Myriad's claims also cover all possible mutations of the BRCA 1 and BRCA 2 genes and the test for the mutations. At present, scientists cannot perform this test without permission from Myriad.
The Supreme Court will reconsider a previous finding by the Court of Appeals for the Federal Circuit, which concluded that Myriad's composition of matter claims on the genes can be patented under Section 101.
The Federal Circuit initially decided the case in July 2011, overturning a previous district court ruling which found that Myriad's claims relating to isolated DNA molecules concern patent-ineligible products of nature. It also reversed the district court's conclusion that Myriad's method claim for analysing changes in the growth rates of transformed cells to test for possible cancer therapeutics is a scientific principle, and thus cannot be patented.

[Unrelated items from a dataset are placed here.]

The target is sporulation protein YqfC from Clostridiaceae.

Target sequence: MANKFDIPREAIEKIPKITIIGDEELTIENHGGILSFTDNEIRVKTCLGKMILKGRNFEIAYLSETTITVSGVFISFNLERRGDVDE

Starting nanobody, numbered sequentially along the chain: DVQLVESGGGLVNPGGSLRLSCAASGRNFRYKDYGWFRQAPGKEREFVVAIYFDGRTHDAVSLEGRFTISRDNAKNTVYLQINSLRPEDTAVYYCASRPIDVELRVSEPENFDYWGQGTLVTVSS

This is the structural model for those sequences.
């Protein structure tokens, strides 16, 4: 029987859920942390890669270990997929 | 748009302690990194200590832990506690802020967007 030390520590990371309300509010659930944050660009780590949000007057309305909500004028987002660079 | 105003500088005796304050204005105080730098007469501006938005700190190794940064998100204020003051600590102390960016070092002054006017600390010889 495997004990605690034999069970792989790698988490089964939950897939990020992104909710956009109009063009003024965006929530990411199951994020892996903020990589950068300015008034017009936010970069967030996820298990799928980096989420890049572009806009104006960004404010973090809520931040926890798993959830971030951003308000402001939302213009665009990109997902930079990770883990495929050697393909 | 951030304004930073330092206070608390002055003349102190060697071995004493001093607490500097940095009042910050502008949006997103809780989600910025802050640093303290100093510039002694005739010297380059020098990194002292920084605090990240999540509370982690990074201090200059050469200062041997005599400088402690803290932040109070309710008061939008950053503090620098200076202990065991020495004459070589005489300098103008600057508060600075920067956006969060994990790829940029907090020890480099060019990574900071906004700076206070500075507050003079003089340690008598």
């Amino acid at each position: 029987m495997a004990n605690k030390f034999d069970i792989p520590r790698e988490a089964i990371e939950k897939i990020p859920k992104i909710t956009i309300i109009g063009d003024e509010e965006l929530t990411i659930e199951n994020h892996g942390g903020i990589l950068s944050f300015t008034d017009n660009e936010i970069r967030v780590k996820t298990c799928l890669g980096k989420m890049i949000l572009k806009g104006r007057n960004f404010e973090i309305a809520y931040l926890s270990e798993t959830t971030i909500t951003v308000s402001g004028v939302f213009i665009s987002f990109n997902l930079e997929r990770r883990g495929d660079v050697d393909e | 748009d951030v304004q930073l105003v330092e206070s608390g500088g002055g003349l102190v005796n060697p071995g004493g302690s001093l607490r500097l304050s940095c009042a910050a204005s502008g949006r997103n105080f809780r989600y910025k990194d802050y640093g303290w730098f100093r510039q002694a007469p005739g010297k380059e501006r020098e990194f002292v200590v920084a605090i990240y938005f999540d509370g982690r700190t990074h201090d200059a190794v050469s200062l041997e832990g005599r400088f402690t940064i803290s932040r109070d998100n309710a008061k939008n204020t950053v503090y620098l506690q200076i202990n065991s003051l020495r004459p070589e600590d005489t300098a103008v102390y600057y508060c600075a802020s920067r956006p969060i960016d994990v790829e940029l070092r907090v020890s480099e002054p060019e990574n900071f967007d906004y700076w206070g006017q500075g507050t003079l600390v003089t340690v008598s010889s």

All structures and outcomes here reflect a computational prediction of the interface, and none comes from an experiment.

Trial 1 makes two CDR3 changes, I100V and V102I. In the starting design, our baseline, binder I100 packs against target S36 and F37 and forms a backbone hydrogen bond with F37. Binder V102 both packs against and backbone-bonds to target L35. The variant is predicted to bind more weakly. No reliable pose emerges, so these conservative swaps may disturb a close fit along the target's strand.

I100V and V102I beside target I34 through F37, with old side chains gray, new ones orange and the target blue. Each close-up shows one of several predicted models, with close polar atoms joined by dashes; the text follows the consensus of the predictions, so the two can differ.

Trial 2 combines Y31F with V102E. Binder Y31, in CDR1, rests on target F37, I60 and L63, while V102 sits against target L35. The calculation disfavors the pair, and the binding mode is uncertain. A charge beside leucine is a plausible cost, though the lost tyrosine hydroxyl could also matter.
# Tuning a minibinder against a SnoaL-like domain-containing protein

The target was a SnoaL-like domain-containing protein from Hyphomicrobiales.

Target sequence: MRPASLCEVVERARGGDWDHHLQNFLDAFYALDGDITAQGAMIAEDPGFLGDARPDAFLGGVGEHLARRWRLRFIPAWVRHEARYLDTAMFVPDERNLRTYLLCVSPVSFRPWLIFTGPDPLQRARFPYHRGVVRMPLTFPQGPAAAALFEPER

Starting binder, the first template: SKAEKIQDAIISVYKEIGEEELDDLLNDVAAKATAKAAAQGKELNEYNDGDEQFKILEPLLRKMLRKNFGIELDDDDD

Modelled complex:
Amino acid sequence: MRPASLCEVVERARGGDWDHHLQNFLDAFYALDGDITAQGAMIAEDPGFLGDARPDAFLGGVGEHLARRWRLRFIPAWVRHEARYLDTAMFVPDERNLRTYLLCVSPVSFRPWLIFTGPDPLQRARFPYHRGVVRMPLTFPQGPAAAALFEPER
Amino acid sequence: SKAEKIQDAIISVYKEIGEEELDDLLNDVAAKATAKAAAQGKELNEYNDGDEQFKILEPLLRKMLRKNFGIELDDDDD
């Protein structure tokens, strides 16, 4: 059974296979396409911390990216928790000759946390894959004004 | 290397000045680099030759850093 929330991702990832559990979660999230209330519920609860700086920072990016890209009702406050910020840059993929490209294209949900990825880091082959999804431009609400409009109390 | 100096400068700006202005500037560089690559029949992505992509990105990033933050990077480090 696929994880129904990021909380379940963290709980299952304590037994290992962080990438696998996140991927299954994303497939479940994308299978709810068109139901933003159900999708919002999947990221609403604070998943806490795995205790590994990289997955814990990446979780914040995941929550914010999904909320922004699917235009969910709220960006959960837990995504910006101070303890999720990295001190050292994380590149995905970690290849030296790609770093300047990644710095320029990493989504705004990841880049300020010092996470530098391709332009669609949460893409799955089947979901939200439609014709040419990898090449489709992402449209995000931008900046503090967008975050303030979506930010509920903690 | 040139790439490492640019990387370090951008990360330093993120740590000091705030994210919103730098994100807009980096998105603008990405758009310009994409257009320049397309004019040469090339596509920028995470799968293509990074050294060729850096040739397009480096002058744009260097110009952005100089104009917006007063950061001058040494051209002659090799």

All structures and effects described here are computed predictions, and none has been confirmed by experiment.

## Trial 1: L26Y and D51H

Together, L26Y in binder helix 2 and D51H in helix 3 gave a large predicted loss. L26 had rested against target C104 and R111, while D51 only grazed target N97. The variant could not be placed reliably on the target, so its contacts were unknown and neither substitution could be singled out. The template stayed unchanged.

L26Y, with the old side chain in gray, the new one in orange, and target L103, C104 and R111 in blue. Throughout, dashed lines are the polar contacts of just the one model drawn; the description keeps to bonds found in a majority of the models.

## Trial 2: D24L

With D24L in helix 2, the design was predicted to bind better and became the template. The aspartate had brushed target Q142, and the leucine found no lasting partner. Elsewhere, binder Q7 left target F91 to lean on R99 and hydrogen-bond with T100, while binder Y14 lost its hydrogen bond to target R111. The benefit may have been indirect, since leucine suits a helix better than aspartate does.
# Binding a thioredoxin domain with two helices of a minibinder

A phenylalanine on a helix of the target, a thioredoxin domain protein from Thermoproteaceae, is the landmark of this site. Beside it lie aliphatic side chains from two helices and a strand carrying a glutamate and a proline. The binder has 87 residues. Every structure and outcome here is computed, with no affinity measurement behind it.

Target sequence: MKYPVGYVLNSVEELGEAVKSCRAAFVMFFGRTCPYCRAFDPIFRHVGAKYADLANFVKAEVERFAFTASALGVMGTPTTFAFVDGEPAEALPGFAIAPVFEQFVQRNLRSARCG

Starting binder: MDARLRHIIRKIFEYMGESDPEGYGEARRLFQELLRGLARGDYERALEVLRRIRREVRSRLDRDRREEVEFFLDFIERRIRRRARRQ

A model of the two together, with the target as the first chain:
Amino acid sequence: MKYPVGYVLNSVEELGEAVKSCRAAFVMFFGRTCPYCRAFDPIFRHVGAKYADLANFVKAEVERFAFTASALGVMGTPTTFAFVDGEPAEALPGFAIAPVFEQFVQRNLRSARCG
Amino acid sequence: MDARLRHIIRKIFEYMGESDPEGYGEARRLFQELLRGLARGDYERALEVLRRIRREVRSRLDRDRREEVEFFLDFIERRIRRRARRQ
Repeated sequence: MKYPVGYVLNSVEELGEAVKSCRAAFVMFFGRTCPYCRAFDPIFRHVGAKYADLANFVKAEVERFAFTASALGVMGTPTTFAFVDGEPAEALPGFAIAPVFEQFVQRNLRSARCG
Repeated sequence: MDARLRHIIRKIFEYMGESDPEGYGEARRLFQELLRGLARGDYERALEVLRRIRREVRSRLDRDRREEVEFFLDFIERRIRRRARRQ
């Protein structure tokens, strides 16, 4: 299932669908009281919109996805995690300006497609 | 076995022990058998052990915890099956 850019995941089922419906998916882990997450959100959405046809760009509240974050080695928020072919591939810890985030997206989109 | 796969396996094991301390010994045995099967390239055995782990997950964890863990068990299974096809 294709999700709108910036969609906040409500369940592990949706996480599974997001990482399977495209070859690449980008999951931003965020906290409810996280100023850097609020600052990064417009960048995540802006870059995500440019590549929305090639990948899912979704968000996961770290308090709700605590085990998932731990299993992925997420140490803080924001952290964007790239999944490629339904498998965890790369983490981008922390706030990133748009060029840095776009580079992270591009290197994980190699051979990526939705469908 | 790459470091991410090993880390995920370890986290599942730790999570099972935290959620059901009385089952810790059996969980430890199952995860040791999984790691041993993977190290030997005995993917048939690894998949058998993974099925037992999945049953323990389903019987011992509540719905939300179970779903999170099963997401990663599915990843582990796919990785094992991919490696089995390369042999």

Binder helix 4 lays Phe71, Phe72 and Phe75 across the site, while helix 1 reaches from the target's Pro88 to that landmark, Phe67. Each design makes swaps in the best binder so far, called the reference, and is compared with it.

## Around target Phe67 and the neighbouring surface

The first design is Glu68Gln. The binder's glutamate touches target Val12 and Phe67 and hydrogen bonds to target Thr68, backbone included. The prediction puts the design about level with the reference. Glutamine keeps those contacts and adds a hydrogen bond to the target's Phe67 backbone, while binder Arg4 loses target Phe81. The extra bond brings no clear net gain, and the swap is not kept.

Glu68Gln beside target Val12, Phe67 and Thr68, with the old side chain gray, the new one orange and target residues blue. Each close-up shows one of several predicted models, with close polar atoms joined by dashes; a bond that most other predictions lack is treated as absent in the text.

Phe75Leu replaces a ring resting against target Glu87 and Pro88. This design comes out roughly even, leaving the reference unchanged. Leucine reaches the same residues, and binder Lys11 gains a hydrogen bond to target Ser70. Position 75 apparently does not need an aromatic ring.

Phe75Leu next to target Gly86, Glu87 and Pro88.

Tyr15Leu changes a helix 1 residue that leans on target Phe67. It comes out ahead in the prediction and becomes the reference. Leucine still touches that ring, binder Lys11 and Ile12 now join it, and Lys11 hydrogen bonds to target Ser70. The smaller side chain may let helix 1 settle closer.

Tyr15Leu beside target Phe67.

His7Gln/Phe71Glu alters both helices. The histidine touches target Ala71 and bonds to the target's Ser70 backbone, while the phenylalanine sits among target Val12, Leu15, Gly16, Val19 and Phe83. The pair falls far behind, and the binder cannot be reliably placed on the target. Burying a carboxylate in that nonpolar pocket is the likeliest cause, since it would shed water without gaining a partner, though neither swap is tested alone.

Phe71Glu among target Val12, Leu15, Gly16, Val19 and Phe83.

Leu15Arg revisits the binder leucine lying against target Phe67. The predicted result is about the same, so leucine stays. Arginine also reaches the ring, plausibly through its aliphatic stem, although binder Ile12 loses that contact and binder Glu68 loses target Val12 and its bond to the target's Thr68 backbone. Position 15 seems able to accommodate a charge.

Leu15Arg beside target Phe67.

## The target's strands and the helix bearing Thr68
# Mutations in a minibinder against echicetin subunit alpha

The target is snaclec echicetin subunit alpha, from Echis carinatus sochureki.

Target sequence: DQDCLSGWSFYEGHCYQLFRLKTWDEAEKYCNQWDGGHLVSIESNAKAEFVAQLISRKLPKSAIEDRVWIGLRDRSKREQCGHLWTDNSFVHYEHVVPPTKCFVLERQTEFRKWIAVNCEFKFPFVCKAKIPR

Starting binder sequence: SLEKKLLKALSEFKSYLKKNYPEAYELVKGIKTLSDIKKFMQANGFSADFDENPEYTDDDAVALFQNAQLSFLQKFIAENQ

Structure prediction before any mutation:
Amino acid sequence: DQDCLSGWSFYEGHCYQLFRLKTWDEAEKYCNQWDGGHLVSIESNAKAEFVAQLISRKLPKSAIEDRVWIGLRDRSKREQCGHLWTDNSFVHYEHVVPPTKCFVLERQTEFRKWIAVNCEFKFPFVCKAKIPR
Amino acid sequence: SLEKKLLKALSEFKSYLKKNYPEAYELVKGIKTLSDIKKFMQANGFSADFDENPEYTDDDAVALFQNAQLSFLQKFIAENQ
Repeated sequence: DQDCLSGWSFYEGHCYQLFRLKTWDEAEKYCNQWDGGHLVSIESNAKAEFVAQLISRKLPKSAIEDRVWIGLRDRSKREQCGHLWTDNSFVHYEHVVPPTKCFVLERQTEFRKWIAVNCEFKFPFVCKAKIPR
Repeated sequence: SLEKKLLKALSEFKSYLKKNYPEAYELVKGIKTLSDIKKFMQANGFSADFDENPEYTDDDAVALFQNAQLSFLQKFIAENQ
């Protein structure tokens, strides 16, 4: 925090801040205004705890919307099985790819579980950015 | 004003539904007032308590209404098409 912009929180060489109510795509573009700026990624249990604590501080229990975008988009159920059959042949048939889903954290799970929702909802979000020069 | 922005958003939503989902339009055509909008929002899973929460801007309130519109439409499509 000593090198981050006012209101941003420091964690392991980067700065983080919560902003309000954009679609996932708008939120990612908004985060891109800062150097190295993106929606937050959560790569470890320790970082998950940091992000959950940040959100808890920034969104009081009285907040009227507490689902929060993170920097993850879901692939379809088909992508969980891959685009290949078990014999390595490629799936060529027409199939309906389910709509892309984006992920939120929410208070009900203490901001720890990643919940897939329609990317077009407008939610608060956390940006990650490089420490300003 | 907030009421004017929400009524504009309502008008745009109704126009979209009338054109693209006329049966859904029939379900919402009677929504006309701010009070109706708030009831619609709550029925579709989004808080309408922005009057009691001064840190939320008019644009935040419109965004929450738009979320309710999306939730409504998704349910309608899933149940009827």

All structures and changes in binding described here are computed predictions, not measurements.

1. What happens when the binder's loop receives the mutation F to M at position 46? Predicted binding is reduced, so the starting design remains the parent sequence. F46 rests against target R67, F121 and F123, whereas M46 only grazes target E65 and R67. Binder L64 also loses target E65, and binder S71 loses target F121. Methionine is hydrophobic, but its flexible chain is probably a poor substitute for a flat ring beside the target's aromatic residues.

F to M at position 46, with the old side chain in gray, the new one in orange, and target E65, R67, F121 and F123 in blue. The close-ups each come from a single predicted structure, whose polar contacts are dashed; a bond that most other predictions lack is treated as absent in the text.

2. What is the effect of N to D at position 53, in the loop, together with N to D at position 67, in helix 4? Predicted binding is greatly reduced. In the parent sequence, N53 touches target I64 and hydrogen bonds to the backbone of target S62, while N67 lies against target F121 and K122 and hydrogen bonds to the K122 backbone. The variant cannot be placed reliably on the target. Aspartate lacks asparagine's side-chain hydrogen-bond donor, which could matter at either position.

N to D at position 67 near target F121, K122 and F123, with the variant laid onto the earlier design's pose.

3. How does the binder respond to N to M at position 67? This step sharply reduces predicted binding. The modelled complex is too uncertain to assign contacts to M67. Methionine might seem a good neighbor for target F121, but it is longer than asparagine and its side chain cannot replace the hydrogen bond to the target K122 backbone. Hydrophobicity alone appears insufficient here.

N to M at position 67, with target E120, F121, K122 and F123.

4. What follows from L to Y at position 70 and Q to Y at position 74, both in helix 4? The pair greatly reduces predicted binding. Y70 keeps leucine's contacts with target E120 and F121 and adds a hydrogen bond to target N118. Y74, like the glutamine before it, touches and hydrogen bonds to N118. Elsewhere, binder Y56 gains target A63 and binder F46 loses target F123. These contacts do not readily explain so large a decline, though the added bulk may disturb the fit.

However, the Federal Circuit agreed with the district court's conclusion that Myriad's method claims for comparing DNA sequences are patent-ineligible "abstract, mental steps".
The plaintiffs later appealed to the Supreme Court, but the case was returned to the Federal Circuit in March this year following the Supreme Court's decision in Mayo v Prometheus.
Despite the Mayo v Prometheus decision, the Federal Circuit once again ruled in favour of Myriad in August. In September, the American Civil Liberties Union (ACLU) filed a petition asking the Supreme Court, for the second time, to reconsider the case. The Supreme Court is expected to rule on the matter by the end of 2013.